- [Saved entries]:
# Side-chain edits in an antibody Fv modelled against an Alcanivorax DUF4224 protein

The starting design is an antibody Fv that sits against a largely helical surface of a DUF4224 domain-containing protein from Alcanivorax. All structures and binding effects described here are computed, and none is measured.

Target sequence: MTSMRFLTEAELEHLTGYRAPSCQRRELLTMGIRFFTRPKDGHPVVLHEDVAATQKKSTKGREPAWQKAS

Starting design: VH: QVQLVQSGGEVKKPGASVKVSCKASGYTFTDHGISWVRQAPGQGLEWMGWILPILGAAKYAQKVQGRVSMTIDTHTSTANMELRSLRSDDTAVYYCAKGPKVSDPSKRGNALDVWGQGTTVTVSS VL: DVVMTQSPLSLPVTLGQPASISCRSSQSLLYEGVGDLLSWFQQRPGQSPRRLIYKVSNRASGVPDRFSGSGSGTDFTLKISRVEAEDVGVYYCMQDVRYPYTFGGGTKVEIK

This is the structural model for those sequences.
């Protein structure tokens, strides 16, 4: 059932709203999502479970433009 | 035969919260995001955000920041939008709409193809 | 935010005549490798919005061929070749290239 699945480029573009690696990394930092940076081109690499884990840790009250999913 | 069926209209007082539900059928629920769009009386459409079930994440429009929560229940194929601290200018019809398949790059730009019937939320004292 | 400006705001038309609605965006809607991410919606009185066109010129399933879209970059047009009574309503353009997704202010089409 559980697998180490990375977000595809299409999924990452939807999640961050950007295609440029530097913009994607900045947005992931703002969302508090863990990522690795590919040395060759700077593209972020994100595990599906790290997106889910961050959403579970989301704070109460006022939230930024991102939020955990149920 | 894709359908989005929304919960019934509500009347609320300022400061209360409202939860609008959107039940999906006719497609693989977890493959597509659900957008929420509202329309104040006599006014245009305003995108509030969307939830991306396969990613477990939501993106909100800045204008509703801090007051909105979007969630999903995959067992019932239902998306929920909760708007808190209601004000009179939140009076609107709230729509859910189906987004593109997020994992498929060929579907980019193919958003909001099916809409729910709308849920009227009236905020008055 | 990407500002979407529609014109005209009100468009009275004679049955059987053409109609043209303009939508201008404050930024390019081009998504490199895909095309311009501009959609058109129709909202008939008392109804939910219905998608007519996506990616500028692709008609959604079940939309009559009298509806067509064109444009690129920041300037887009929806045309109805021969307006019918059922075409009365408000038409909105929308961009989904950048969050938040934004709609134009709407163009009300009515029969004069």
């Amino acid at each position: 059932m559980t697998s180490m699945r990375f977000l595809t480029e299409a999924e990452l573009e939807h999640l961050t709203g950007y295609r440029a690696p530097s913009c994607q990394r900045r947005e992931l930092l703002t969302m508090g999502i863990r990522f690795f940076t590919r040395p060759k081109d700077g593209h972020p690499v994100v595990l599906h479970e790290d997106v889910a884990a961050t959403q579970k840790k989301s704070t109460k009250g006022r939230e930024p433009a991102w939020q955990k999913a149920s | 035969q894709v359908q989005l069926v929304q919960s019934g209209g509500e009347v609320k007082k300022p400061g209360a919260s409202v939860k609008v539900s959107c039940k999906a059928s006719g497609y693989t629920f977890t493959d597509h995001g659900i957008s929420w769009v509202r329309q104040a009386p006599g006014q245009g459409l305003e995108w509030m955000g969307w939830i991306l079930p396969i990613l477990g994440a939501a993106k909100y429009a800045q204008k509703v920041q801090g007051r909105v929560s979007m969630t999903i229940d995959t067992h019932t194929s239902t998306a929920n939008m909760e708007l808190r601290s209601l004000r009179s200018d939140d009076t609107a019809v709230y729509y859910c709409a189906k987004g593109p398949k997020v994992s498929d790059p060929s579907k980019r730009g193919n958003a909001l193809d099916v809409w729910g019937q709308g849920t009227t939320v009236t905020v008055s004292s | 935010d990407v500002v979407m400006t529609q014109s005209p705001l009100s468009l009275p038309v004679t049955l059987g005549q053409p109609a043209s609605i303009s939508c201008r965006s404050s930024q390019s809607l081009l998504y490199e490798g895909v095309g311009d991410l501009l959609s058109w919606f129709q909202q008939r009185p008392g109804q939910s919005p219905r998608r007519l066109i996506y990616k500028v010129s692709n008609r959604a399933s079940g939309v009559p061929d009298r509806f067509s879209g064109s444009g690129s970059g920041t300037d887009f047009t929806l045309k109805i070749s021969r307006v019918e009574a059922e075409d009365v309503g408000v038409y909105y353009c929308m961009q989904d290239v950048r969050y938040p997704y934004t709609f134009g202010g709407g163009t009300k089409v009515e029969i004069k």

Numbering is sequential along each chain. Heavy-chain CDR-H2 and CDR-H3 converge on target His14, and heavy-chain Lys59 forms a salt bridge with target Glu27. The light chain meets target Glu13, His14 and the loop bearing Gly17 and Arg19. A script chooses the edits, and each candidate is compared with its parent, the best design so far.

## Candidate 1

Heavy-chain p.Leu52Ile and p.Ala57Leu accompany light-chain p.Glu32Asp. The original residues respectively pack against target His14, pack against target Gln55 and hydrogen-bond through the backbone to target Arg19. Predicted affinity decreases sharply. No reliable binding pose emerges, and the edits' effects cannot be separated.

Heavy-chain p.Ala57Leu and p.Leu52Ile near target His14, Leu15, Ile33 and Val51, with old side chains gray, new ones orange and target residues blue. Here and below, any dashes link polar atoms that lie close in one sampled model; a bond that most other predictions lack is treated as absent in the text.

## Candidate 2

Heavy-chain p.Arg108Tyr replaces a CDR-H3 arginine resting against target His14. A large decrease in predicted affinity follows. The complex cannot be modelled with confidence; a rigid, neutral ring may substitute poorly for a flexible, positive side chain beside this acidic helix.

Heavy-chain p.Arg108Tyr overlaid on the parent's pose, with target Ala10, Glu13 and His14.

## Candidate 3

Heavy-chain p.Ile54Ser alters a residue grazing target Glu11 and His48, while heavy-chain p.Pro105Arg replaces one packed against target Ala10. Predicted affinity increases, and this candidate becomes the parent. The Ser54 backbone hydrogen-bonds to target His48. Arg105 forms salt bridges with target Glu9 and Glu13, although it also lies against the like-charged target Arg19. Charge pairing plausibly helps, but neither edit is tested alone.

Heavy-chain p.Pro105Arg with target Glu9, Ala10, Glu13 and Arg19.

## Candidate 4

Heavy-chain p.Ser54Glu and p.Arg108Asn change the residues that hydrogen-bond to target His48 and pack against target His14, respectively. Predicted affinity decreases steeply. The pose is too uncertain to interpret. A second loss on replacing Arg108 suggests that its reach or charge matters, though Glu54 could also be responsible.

- [Exercise aim]:
Would you please copy exactly the part of the entries above that begins at the line containing "The starting design" and ends at the line containing "This is the", both lines included?

- [Output]:
The starting design is an antibody Fv that sits against a largely helical surface of a DUF4224 domain-containing protein from Alcanivorax. All structures and binding effects described here are computed, and none is measured.

Target sequence: MTSMRFLTEAELEHLTGYRAPSCQRRELLTMGIRFFTRPKDGHPVVLHEDVAATQKKSTKGREPAWQKAS

Starting design: VH: QVQLVQSGGEVKKPGASVKVSCKASGYTFTDHGISWVRQAPGQGLEWMGWILPILGAAKYAQKVQGRVSMTIDTHTSTANMELRSLRSDDTAVYYCAKGPKVSDPSKRGNALDVWGQGTTVTVSS VL: DVVMTQSPLSLPVTLGQPASISCRSSQSLLYEGVGDLLSWFQQRPGQSPRRLIYKVSNRASGVPDRFSGSGSGTDFTLKISRVEAEDVGVYYCMQDVRYPYTFGGGTKVEIK

This is the structural model for those sequences.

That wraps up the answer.